Unless humans make major changes, the amount of plastic polluting the world’s oceans is expected to triple within a decade, a new UK government report warns.




There was an estimated 150 million tons of plastic floating around in the world’s oceans in 2015. That number is set to triple by 2025, according to a new report released by the UK government yesterday.

It previously been predicted there will be more plastic than fish in our oceans, by weight, by 2050.

Plastic is just one many substances polluting the ocean, including pesticides, fertilizers, pharmaceuticals, and industrial toxins like PCBs, the report says.

Still, non-degradable plastic is the biggest polluter, comprising 70 percent of all marine litter.

Another recent study found ocean plastic is estimated to increase tenfold between 2010 and 2020.
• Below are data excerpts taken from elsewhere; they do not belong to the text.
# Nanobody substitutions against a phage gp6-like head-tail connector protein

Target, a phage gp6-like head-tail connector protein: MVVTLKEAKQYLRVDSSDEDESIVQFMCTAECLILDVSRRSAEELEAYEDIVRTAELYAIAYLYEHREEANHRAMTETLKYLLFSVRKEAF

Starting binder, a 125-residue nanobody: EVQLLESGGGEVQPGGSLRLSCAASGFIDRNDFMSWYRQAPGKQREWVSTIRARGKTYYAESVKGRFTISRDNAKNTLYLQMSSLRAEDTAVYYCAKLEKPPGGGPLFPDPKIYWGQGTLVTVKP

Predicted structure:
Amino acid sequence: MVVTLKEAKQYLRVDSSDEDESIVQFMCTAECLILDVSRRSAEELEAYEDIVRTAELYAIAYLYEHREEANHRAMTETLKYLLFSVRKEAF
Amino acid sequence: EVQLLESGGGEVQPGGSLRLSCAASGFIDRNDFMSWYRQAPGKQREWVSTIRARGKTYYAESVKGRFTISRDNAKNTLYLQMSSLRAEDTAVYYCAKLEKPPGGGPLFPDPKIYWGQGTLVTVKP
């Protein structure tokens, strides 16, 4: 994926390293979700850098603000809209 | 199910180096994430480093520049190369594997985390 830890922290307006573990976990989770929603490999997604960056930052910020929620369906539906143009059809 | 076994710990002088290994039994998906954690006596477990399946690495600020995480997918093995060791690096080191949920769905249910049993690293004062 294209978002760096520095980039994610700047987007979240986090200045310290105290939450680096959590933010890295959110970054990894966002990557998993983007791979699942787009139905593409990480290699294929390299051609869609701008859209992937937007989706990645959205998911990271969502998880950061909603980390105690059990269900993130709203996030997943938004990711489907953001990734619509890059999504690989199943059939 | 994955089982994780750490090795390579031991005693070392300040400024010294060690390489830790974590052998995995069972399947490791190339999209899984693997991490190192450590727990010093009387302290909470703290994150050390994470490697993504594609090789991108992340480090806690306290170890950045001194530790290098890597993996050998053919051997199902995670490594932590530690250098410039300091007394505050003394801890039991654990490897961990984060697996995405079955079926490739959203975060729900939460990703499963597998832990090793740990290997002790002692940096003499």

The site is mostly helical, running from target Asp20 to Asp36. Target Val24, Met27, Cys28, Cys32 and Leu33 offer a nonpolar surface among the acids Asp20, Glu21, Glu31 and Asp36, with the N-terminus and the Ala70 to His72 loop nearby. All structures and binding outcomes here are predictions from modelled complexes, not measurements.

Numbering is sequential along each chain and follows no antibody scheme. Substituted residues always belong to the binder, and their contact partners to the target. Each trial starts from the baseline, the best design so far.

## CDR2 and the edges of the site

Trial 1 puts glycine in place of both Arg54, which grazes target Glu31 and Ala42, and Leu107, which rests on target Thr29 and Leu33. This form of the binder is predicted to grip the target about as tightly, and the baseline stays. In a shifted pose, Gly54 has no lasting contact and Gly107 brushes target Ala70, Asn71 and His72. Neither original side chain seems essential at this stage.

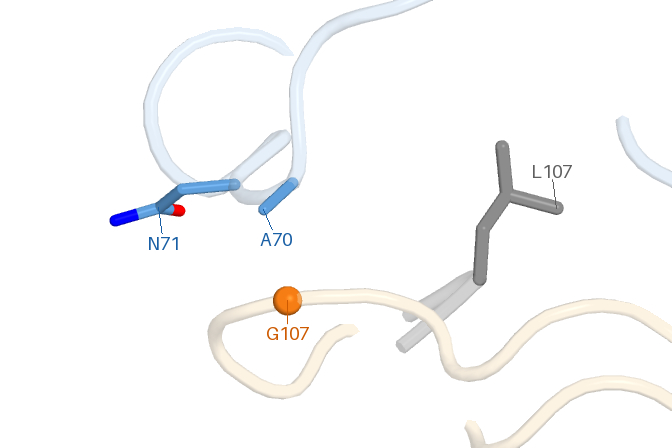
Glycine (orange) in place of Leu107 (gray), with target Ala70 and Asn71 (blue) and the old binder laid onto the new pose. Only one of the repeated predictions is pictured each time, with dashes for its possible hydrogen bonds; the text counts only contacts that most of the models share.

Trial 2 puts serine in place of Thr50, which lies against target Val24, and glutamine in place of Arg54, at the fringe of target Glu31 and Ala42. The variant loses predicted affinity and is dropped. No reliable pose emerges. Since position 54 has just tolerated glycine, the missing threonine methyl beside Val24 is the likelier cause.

“Our future estimates are in line with the growth of plastic in our waste stream and also population growth,”professor of environmental engineering at the University of Georgia Jenna Jambeck told The Independent.

In addition to a growing global population, growing industrialization in developing countries is a huge factor, she said.




“More recent research has focused on plastics fragmenting into smaller pieces in the ocean and becoming microplastic particles,” Dr Jambeck said. “These smaller particles are more available to the lower end of the food chain, for example smaller fish,”

The sea covers 70 percent of Earth’s surface and plays an essential role in regulating global temperature, water, and oxygen and carbon dioxide levels.

“The major response is likely to lie in preventing it from entering the sea, introducing new biodegradable plastic, and potentially public awareness campaigns about marine protection,” the report said.

“Nine billion people will be looking to the ocean for more food in 2025,” one of the report’s authors, professor Edward Hill from the UK National Oceanography Centre, told BBC News.

“Yet we know so little of what’s down there.”

“We invest a lot of money and enthusiasm for missions to space – but there’s nothing living out there. The sea bed is teeming with life. We really need a mission to planet ocean – it’s the last frontier.”